Chen's family owned land in Haifeng county, a primarily rural area in East Guangdong noted for salt production and proximity to the port of Swatow. He spoke Haifeng Hokkien, Hakka, Cantonese, and, in adulthood, Mandarin with a Haifeng accent. His father, the only son of a gentry family, died when Chen was less than three years old. After his grandfather's death a year later, the family's fortunes declined. In 1899, the same year he became a xiucai, Chen married Huang Yun (黃雲), the daughter of his school principal; they would have eight children.

The aftermath of the Boxer Rebellion accelerated the reform movement in China. In 1904, Chen entered Haifeng's new Short-term Normal School for training modern teachers. After graduating, he was rejected for a teaching position by local gentry who considered him to have "revolutionary ideas". In the summer of 1906, he enrolled in the Academy of Law and Political Science (廣東法政學堂) in Canton, graduating at the top of his class in July 1908. The academy, part of the Late Qing reforms, trained future officials in Western learning and constitutional theory, with many Japanese and Chinese instructors who had studied in Japan.
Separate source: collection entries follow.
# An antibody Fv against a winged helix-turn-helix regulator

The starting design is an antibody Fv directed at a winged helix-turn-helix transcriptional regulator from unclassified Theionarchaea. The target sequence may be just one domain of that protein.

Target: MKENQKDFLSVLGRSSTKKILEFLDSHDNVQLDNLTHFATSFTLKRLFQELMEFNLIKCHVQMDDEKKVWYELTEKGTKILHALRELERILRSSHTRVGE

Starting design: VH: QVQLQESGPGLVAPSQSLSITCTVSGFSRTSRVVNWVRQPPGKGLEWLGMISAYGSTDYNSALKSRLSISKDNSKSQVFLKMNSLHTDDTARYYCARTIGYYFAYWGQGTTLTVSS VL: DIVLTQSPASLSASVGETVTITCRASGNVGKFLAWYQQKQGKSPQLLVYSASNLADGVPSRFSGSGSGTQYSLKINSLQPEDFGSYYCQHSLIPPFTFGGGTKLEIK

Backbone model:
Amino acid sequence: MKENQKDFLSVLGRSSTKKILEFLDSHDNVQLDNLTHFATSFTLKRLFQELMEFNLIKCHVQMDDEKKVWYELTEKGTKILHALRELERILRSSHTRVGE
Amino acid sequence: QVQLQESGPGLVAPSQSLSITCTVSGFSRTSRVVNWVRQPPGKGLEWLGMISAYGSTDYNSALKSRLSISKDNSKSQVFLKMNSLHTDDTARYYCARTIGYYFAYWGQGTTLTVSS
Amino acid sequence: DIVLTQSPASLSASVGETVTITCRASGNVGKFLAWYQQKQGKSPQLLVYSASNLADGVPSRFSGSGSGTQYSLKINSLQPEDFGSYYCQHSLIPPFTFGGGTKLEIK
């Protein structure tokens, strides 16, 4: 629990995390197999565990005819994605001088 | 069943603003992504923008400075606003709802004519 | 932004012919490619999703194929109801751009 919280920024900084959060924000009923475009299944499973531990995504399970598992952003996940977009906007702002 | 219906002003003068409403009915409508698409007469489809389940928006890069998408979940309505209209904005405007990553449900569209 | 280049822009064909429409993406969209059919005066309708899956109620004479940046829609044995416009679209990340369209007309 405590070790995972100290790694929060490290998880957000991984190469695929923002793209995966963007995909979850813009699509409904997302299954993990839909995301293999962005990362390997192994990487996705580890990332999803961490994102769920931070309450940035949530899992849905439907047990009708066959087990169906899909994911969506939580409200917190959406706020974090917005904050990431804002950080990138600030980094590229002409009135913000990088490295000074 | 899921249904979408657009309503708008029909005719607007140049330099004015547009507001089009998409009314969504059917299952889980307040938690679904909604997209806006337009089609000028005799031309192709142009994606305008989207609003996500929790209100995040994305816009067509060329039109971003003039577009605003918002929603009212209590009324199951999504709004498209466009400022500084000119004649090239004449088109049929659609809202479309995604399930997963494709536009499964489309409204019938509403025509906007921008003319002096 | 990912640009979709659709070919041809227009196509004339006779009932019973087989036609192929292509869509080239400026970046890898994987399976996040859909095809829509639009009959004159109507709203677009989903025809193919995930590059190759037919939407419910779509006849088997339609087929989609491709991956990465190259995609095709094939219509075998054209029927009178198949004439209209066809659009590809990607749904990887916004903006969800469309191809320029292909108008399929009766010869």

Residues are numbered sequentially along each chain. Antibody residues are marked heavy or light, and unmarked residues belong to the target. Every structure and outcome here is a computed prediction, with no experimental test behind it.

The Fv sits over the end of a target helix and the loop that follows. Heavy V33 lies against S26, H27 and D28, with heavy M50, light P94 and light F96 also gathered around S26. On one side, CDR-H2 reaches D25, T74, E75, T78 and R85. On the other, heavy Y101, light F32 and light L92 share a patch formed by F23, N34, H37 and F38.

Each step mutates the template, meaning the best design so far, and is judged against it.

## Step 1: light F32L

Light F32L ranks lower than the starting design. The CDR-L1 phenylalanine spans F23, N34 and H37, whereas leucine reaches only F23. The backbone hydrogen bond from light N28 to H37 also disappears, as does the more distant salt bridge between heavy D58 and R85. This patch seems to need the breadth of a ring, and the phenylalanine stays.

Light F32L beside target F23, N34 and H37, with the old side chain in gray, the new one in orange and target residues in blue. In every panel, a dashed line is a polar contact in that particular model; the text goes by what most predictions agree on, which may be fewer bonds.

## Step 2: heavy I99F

Even as a student, Chen was active in local reform. During vacations in Haifeng, he established an association to promote local self-government and a society to eradicate opium smoking. He gained a reputation for leadership by successfully impeaching a corrupt magistrate in Huizhou, donating the thousand-dollar reward he received to a local benevolent association. In February 1908, he persuaded over thirty young men from his village to swear a secret oath at the shrine of Wen Tianxiang in Haifeng, pledging support for a national revolution.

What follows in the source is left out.